Едва разогрел какое-то подобие котлет, кашей расползшихся по сковороде, едва открыл банку сока, как в дверь позвонили. Я почему-то опять открыл без всяких предосторожностей. На пороге стоял мужчина.
- Я - Терентьевич, - объявил он.
- Хоть Петрович, - ответил я.
- Нет, я все-таки Терентьевич.
- Вы мне не интересны.
- Но я хочу объясниться.
- Вы уже объяснились пару дней назад.
- Это не совсем то, что я хотел сказать.
- Конечно, вы сделали без слов. Ладно, заходите, смирился я. - Котлеты есть будете?
- Нет, спасибо.
- Вы знаете, что в русском доме нельзя отказываться от "Демьяновой ухи"?
- Хорошо, - согласился он. - Покушаю. Немного.
Мы сели за стол.
- Выпьете? - спросил я, хотя знал, что в доме нет ни капли.
- Не пью.
Я испытывал какое-то злорадное удовольствие, когда кормил Терентьевича котлетами из плесневелого хлеба и протухших жил. Он-то привык к другой кухне. Теперь пусть знает, во что обходится аборигенам растаскивание России - банановой республики мирового сообщества в недалеком будущем.
- Я люблю Марину, - сказал он, расправившись с котлетой. Вероятно, только эта мысль и удержала его от рвоты.
"Мне вас жаль", - хотел сказать я, но передумал.
Вместо этого я сказал:
- Любовь - святое и тонкое чувство, а вы отстаиваете ее кулаками. Причем чужими.
- Мне очень неприятно, - извинился он. - Я поступил необдуманно. Просто отстранял от нее мужчин, которые могли напомнить о Шекельграббере. Первый месяц после его смерти она была сама не своя, я боялся за ее здоровье. Только все успокоилось, улеглось, полезли вы с педиком. Мне бы сначала переговорить, а потом действовать, но я человек импульсивный. В голову лезут черт знает какие подозрения.
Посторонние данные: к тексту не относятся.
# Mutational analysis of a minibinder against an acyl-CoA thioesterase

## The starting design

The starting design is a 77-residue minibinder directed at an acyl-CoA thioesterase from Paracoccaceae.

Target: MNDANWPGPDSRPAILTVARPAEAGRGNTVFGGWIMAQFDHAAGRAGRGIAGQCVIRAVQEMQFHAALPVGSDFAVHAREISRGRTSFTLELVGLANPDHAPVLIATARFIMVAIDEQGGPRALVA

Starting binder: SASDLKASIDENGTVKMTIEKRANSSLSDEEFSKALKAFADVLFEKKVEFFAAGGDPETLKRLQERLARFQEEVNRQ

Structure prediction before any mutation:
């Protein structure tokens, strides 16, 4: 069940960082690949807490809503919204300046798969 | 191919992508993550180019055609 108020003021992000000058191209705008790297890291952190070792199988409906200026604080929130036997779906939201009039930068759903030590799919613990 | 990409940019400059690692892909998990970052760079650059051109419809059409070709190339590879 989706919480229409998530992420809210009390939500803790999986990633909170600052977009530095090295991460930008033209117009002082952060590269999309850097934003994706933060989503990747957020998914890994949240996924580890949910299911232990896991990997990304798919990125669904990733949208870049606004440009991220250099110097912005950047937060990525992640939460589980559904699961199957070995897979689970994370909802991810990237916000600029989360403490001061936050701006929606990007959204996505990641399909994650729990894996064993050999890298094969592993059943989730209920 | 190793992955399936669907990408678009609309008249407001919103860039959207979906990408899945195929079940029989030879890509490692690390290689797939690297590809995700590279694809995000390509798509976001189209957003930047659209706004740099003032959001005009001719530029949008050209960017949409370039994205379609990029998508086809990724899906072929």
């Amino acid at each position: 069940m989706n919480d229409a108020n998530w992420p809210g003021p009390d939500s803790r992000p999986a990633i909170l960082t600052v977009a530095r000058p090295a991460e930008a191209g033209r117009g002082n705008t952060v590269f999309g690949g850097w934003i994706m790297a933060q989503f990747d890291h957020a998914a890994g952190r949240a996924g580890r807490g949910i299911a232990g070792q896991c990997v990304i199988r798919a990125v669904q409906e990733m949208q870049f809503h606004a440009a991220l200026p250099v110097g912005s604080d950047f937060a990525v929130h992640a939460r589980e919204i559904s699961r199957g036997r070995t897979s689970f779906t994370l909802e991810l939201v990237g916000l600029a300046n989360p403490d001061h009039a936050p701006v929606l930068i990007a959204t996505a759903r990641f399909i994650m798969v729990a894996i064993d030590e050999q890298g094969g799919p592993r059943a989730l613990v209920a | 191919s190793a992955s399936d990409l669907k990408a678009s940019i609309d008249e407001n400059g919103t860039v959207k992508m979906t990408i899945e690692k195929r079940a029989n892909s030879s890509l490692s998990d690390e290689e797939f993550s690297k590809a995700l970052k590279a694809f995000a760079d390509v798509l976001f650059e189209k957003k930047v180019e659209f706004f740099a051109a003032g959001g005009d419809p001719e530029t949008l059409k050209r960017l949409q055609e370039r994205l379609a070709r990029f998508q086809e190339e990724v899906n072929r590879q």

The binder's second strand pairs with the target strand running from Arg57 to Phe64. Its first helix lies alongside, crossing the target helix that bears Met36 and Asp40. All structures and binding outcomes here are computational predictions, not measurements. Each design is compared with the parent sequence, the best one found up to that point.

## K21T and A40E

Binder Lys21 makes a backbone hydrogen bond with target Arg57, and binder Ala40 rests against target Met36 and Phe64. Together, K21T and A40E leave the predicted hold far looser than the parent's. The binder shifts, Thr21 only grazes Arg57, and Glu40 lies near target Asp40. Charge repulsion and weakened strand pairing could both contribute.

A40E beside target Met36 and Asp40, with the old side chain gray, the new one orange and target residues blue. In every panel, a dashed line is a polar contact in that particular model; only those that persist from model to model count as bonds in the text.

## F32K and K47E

Каждую ночь снится, что она мне изменяет.
- А она приносила вам обет верности?
- Я могу только об этом мечтать.
- Почему вы не натравили своих орлов на Поглощаева?
Он замолчал и надолго.
- Признайтесь, что это вы убили Шекельграббера, потеряв над собой контроль в припадке ревности, и я дам вам три дня, чтобы уехать из России, - предложил я.
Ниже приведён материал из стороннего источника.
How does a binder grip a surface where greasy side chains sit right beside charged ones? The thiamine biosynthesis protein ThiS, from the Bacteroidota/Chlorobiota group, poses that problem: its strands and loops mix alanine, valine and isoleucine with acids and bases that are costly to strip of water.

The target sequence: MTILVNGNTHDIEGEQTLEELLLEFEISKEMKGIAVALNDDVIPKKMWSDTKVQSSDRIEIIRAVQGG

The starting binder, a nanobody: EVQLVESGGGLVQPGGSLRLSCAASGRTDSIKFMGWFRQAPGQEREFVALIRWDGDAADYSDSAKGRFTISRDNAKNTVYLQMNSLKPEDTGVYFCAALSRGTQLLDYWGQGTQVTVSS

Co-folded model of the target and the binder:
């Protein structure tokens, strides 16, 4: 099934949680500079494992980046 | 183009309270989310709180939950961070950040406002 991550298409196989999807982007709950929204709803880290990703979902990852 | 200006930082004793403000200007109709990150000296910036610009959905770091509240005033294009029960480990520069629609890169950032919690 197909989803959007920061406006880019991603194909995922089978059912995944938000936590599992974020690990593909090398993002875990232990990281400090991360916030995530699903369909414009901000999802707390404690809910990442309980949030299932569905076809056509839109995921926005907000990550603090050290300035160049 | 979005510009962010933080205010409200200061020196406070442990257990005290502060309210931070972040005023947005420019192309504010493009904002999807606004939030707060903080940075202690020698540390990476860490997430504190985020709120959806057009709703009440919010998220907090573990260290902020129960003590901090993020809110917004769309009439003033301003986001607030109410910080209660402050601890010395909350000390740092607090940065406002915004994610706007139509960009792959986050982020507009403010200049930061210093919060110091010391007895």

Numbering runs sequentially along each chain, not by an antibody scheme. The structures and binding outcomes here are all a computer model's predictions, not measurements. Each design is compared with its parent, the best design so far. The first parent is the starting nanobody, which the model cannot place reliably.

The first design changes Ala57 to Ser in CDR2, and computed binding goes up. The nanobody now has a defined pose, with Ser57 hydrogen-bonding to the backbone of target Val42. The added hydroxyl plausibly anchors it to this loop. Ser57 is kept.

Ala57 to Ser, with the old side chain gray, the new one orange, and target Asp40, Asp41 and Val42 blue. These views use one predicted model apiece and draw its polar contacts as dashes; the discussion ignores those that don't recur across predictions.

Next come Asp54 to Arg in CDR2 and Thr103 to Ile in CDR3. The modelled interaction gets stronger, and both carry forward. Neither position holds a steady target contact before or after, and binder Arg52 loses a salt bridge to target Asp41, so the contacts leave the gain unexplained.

- Я уже давно никого не убивал, - ответил он.
- Зачем же вы пришли?
- Кажется, вы ничего не поняли, - сказал он. - Я пришел извиниться.
- И все?!
- Все, - ответил он и хлопнул входной дверью.
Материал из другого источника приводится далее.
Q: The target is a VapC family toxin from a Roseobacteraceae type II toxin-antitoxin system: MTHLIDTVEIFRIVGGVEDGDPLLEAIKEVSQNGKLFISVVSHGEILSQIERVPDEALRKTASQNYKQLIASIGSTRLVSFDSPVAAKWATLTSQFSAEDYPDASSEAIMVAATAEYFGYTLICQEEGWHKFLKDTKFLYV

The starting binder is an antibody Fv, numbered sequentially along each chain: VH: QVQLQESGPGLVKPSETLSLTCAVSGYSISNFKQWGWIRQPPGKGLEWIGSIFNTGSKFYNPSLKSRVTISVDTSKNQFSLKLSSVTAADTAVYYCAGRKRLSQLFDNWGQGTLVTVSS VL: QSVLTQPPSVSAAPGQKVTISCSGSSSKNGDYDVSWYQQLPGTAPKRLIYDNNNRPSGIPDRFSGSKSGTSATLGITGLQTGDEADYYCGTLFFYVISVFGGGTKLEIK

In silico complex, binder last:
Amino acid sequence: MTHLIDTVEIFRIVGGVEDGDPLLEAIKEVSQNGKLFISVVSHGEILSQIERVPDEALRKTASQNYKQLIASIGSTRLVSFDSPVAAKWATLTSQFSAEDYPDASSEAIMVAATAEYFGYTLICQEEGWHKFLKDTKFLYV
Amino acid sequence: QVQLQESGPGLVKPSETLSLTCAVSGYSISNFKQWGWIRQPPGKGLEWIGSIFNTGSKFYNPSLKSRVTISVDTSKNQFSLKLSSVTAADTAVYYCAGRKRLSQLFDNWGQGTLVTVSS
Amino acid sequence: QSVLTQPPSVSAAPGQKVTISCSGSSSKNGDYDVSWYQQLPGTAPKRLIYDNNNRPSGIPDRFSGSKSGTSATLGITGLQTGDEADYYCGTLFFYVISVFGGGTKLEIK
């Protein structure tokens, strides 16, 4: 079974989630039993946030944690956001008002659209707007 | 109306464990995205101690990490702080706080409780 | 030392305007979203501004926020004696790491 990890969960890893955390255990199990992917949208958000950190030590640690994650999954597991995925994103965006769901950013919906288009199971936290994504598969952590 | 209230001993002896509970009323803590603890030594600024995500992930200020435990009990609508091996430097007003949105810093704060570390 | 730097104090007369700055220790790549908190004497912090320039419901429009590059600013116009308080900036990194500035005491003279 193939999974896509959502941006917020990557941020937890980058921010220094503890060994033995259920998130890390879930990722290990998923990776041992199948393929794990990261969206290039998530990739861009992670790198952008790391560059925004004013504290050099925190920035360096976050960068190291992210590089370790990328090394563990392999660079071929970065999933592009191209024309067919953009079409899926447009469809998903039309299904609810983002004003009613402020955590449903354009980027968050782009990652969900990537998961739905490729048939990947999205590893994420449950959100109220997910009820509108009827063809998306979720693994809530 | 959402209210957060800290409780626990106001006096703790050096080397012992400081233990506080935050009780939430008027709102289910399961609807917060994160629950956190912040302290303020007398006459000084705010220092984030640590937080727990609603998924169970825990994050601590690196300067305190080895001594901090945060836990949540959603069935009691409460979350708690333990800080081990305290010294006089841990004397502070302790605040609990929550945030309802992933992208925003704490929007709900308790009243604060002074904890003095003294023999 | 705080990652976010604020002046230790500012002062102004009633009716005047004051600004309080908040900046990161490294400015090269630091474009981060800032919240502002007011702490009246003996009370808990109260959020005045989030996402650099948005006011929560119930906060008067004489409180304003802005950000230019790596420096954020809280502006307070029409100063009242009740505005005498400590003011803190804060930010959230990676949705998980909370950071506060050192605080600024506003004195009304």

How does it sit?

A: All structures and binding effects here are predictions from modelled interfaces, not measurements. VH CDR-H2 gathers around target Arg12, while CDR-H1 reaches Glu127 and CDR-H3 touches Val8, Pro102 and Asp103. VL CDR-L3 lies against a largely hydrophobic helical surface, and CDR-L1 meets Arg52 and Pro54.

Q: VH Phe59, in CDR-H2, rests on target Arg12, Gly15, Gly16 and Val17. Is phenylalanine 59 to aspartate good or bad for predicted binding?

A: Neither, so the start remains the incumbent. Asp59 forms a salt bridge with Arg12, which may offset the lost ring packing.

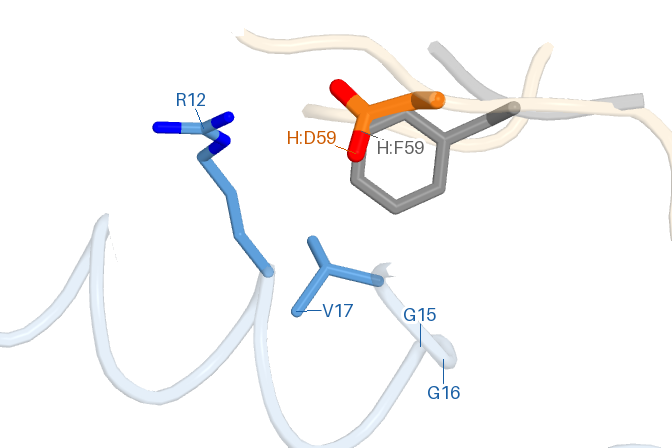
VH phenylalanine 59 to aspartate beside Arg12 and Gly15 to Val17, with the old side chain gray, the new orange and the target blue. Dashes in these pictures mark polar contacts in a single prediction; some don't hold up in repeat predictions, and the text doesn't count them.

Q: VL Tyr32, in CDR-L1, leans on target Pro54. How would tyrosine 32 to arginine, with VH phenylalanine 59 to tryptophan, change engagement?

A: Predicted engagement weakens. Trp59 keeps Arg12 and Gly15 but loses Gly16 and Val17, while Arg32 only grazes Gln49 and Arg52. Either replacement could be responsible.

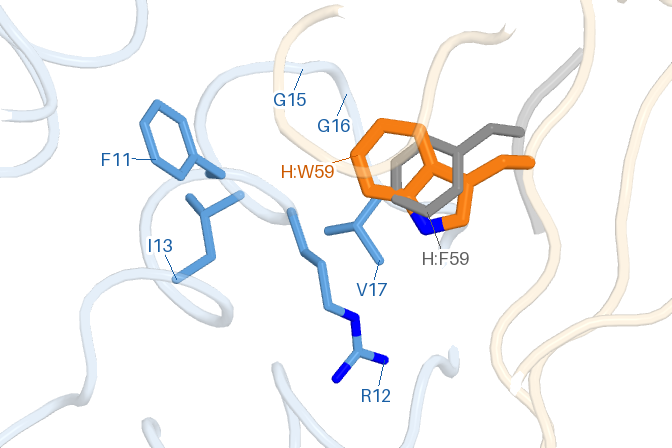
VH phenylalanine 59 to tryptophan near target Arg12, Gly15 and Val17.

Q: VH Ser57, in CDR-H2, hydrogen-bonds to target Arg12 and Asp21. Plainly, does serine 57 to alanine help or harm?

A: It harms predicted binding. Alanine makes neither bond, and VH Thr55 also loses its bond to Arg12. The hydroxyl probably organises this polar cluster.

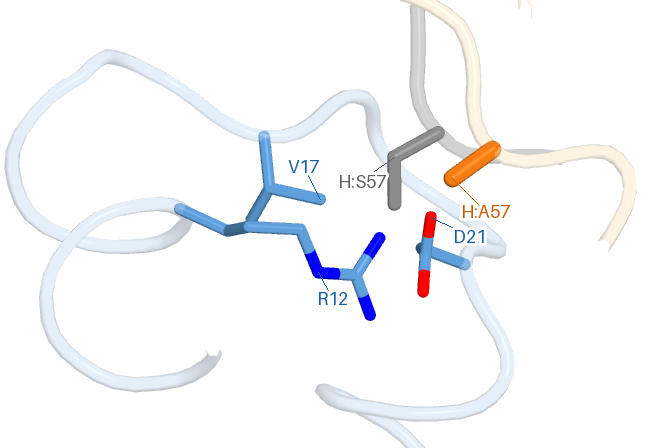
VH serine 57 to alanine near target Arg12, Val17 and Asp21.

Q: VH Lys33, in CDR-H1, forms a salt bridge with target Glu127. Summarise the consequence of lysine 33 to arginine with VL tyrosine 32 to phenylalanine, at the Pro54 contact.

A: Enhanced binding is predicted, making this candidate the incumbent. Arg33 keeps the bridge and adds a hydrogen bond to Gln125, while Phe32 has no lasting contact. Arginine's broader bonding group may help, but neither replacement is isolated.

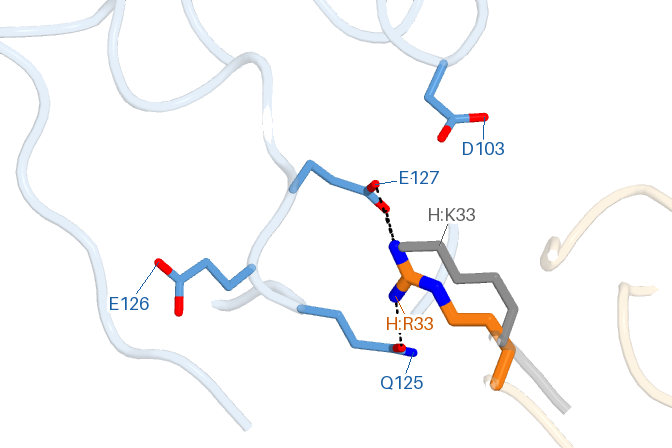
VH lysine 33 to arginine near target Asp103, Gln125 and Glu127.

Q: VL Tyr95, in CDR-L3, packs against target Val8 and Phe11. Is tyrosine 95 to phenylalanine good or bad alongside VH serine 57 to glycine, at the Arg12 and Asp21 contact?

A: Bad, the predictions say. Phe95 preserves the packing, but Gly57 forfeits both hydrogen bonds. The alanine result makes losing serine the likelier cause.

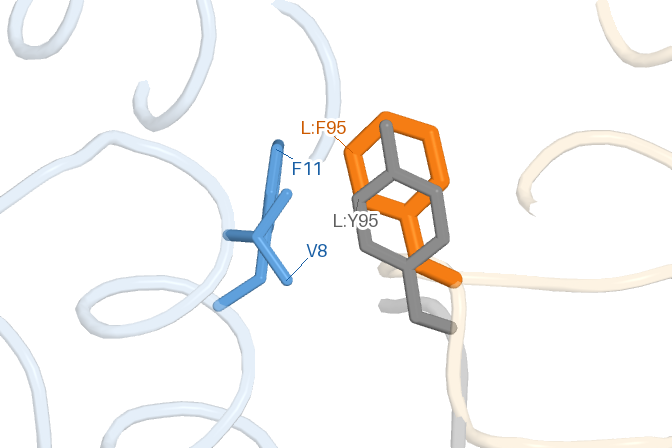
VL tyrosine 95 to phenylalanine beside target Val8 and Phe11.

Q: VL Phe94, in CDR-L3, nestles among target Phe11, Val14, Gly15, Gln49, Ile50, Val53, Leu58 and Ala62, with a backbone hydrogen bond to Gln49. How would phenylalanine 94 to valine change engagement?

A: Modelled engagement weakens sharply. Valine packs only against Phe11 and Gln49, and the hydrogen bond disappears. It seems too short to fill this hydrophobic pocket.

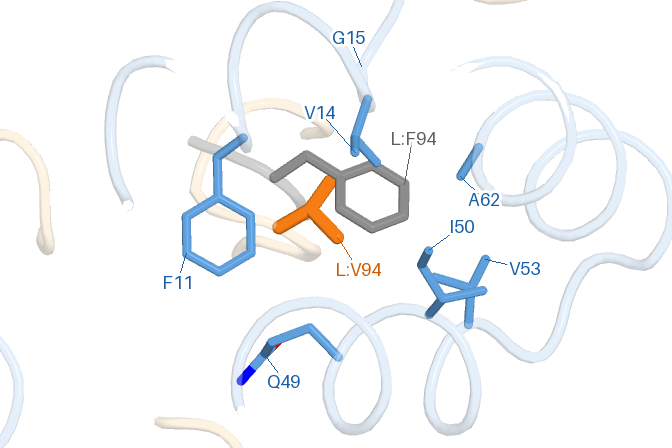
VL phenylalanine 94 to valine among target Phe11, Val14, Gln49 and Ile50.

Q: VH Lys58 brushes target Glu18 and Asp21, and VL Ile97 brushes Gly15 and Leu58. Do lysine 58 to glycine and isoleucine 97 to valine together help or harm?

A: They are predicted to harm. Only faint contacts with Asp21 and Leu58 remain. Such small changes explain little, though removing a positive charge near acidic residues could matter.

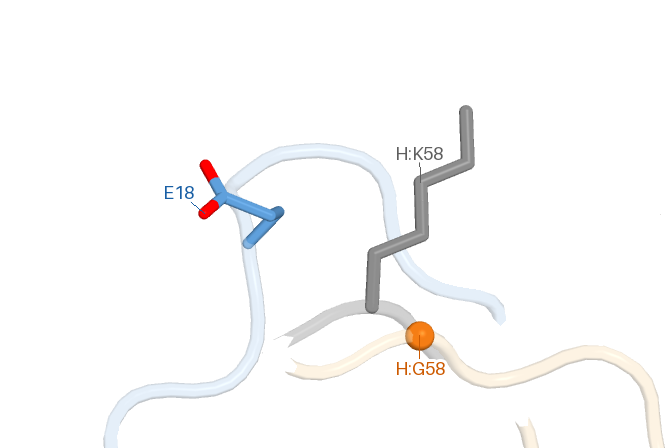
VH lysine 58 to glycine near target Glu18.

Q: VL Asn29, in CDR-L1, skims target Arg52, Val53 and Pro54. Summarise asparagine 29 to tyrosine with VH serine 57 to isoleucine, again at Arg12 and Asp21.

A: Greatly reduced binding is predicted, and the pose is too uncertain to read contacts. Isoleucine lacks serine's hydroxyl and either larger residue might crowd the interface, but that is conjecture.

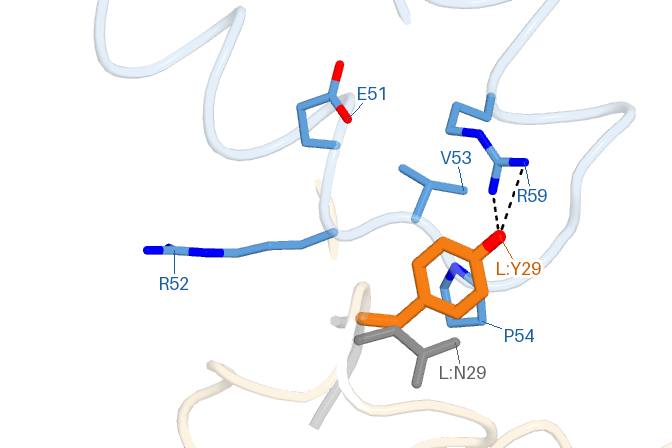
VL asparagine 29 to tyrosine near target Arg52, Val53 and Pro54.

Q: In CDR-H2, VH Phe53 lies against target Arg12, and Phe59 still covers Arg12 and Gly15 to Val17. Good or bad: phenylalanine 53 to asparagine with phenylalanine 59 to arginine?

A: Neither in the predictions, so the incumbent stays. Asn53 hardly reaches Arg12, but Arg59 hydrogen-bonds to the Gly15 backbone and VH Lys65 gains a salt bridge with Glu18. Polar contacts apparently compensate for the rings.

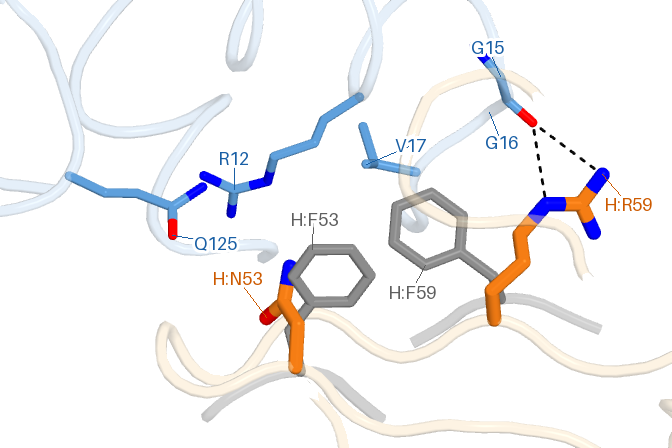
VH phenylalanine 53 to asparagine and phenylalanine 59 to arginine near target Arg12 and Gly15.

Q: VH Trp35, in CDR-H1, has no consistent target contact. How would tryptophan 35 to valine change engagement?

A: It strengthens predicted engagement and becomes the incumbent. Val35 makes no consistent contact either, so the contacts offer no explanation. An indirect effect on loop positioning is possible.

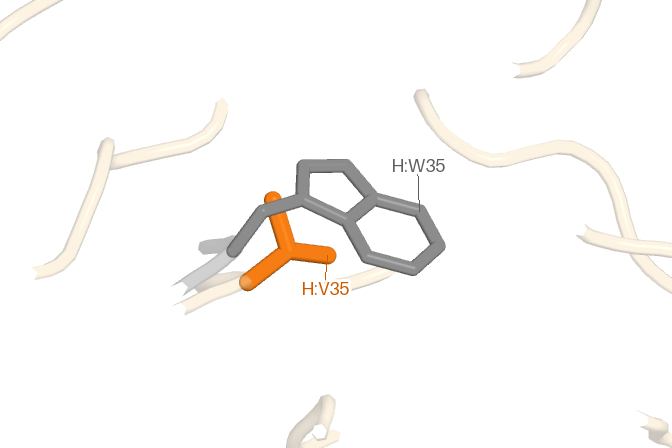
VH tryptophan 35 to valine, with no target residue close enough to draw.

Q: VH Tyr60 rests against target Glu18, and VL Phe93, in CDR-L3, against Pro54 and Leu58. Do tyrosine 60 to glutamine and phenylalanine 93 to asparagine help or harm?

Дурак! Мог бы по телефону извиниться. Интересно, почему его так смутил вопрос о Поглощаеве? Зачем меня нанял этот счетовод, торгующий содой и соком редьки? От кого он хотел избавиться моими руками? Пока у меня один ответ - от всех сразу...
Ближе к вечеру я собрался с духом, позвонил Поглощаеву и спросил в лоб:
- Несколько дней назад вы ездили к Размахаевой. Зачем?
- Она просила, чтобы я вас уволил под каким-нибудь благовидным предлогом.
- Ну а вы?
- Сказал, поздно, теперь это будет выглядеть подозрительно. Да и договор подписан.
- А какая причина?
- Не знаю. Что-то тут нечисто, по-моему.
- Да все вы знаете! Не пойму только, зачем вам надо, чтобы я до всего докапывался сам.
Он в ответ тоже замолчал, как Опрелин и Терентьевич. По-моему, они сговорились играть со мной в молчанку.
- Дайте мне телефон в ту квартиру, где жил Шекельграббер. Надо побеседовать с его вдовой.
- Разве она уже приехала?
- Разве вы не знаете?
- ... Она поселилась не там, а у своей, можно сказать бывшей матери...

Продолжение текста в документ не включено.